> **YOUR INSTRUCTIONS**:
Give every line of the records exactly, please, from the first up to and including the one containing "The target was".

[Stored data entries]

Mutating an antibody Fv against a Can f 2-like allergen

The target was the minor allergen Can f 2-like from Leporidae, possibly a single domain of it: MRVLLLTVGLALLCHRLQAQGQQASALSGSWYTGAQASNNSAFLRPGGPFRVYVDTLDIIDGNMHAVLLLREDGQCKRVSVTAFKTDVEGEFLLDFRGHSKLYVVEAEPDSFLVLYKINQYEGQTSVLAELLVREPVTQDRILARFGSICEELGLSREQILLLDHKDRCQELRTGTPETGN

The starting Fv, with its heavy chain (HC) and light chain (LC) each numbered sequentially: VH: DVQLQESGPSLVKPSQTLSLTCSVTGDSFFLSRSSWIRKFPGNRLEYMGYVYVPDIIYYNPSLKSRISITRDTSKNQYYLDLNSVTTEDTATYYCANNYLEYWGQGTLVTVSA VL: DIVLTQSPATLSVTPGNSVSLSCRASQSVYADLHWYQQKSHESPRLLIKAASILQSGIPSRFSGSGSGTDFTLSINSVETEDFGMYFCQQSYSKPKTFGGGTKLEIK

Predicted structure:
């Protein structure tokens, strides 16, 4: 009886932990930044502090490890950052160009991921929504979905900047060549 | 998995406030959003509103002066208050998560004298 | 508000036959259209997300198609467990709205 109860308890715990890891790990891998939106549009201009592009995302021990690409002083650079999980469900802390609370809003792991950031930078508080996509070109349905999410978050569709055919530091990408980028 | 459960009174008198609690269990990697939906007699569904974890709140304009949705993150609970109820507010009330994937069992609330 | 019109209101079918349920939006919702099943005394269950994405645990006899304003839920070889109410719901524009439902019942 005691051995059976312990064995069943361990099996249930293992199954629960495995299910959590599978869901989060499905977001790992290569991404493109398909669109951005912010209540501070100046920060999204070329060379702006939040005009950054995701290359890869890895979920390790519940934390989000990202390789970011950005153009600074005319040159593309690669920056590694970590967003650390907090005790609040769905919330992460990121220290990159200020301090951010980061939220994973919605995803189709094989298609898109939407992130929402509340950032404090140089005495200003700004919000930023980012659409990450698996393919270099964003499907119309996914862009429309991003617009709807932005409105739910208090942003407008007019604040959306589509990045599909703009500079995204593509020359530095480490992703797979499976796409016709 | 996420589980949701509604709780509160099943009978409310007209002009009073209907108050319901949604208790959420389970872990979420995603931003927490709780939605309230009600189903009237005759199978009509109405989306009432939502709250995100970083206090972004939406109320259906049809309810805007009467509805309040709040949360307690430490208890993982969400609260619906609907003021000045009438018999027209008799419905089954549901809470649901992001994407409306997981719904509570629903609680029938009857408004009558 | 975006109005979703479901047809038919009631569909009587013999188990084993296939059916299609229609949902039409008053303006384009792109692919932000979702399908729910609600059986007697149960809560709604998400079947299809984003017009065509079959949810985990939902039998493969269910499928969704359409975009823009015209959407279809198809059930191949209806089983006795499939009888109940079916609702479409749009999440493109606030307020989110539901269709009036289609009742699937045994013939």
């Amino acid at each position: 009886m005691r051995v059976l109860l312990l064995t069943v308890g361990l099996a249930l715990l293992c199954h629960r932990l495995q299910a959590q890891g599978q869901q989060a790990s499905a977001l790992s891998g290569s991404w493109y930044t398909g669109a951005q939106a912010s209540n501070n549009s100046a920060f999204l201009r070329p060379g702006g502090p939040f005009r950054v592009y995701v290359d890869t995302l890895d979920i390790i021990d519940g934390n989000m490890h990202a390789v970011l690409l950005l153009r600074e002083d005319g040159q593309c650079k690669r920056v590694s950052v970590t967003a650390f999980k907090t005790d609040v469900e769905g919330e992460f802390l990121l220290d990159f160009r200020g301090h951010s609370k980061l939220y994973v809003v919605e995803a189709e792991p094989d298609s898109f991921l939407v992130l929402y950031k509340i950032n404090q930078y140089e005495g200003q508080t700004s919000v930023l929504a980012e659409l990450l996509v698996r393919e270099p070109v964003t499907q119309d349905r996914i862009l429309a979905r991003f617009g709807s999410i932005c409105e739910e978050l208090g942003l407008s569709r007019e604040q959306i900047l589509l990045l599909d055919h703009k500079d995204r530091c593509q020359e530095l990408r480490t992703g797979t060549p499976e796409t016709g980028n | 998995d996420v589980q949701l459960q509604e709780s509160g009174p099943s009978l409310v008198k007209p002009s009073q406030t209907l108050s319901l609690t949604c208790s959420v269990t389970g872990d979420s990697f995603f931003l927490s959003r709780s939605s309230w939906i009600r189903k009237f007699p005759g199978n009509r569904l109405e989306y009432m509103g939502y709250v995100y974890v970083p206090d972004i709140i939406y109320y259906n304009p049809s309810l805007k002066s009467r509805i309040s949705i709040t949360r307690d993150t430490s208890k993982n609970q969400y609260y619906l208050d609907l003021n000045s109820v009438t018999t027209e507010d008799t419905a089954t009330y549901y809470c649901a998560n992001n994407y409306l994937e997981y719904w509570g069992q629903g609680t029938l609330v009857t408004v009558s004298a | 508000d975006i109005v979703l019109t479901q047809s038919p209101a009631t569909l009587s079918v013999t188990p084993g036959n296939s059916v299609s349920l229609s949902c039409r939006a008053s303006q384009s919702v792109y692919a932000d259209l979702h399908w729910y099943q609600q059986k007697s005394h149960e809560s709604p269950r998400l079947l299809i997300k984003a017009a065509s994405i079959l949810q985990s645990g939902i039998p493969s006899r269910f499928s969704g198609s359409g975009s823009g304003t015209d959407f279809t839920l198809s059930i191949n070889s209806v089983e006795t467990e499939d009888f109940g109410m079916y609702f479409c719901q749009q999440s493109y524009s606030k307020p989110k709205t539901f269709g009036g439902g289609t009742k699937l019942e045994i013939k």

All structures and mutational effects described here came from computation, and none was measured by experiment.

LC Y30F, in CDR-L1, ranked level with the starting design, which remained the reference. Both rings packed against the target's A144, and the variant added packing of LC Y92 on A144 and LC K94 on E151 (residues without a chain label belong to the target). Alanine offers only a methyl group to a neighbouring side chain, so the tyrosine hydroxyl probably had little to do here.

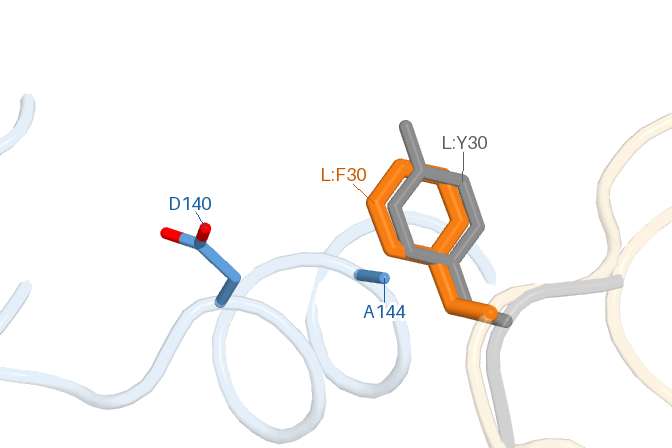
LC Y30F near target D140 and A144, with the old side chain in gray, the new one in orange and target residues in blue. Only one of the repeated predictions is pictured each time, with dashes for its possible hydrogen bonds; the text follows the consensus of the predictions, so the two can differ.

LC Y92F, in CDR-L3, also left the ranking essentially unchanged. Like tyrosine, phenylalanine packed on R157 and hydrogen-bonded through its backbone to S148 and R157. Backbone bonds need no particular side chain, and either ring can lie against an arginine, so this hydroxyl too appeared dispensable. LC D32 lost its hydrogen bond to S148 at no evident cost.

> **PROBLEM SOLUTION**:
Mutating an antibody Fv against a Can f 2-like allergen

The target was the minor allergen Can f 2-like from Leporidae, possibly a single domain of it: MRVLLLTVGLALLCHRLQAQGQQASALSGSWYTGAQASNNSAFLRPGGPFRVYVDTLDIIDGNMHAVLLLREDGQCKRVSVTAFKTDVEGEFLLDFRGHSKLYVVEAEPDSFLVLYKINQYEGQTSVLAELLVREPVTQDRILARFGSICEELGLSREQILLLDHKDRCQELRTGTPETGN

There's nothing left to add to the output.